> [Problem requirements]: Search the material for the word "more" and copy each line that holds it.

> [Dataset content]:
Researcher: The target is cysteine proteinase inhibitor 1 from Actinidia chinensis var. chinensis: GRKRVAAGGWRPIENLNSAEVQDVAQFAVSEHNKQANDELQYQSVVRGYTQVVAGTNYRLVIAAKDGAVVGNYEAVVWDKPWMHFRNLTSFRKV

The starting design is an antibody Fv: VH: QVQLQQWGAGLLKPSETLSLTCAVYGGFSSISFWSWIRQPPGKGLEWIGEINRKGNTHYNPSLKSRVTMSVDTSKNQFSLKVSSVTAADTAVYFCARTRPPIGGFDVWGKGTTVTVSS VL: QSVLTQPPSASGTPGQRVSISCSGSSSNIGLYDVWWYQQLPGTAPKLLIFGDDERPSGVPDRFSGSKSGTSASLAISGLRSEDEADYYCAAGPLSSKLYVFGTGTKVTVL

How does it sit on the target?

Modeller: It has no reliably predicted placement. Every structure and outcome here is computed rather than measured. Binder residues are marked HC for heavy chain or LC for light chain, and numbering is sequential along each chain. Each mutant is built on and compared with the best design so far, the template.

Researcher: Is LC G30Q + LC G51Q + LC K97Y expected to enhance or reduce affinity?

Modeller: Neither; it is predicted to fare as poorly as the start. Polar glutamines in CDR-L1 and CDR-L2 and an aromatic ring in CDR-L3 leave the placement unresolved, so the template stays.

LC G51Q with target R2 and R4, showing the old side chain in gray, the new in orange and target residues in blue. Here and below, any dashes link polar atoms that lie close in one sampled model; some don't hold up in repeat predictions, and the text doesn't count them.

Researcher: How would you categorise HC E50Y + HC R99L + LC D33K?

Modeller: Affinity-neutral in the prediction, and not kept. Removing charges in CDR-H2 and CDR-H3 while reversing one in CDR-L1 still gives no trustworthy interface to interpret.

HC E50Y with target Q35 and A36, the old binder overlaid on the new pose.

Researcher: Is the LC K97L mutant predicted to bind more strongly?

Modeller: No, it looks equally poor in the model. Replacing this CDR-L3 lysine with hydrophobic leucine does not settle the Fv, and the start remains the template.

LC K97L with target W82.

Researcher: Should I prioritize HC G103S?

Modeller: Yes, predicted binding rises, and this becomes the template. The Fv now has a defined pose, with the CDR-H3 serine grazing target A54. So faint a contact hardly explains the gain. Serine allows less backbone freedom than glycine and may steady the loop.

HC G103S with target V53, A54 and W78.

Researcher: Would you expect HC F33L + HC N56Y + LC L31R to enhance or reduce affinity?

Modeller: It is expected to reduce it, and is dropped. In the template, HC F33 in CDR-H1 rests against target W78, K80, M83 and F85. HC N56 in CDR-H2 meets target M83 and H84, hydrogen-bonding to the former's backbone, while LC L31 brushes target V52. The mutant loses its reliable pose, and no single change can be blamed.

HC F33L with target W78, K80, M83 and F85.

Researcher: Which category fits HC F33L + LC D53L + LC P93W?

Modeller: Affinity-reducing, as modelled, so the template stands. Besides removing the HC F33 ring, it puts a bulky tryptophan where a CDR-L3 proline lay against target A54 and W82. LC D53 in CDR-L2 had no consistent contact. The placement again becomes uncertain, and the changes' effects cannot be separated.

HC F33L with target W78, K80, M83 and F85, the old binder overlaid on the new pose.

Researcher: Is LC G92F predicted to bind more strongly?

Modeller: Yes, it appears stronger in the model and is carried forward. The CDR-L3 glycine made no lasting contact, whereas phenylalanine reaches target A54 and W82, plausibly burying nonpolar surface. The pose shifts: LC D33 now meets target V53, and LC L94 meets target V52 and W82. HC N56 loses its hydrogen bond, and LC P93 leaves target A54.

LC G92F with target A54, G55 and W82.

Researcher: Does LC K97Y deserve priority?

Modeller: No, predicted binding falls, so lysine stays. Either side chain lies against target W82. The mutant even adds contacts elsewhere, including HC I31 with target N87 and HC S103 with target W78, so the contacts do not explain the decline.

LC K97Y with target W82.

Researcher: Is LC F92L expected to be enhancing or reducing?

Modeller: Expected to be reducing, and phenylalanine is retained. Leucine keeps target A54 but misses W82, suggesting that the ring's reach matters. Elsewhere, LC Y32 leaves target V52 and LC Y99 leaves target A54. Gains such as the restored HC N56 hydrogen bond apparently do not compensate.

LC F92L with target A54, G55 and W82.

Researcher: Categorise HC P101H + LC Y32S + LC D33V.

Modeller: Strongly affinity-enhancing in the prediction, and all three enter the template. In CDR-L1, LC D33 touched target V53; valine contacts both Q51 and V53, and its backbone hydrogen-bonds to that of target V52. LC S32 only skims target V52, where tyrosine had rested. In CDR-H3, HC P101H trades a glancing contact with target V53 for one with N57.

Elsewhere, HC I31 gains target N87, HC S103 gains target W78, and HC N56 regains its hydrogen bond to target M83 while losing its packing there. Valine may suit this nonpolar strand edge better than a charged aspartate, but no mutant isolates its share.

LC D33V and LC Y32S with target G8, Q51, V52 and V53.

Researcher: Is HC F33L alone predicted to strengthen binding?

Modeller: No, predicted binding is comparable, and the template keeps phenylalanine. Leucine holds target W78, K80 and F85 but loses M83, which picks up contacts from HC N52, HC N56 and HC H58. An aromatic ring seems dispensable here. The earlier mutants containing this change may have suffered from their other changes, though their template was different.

> [Result of the task]:
Researcher: Is the LC K97L mutant predicted to bind more strongly?
Researcher: Is LC G92F predicted to bind more strongly?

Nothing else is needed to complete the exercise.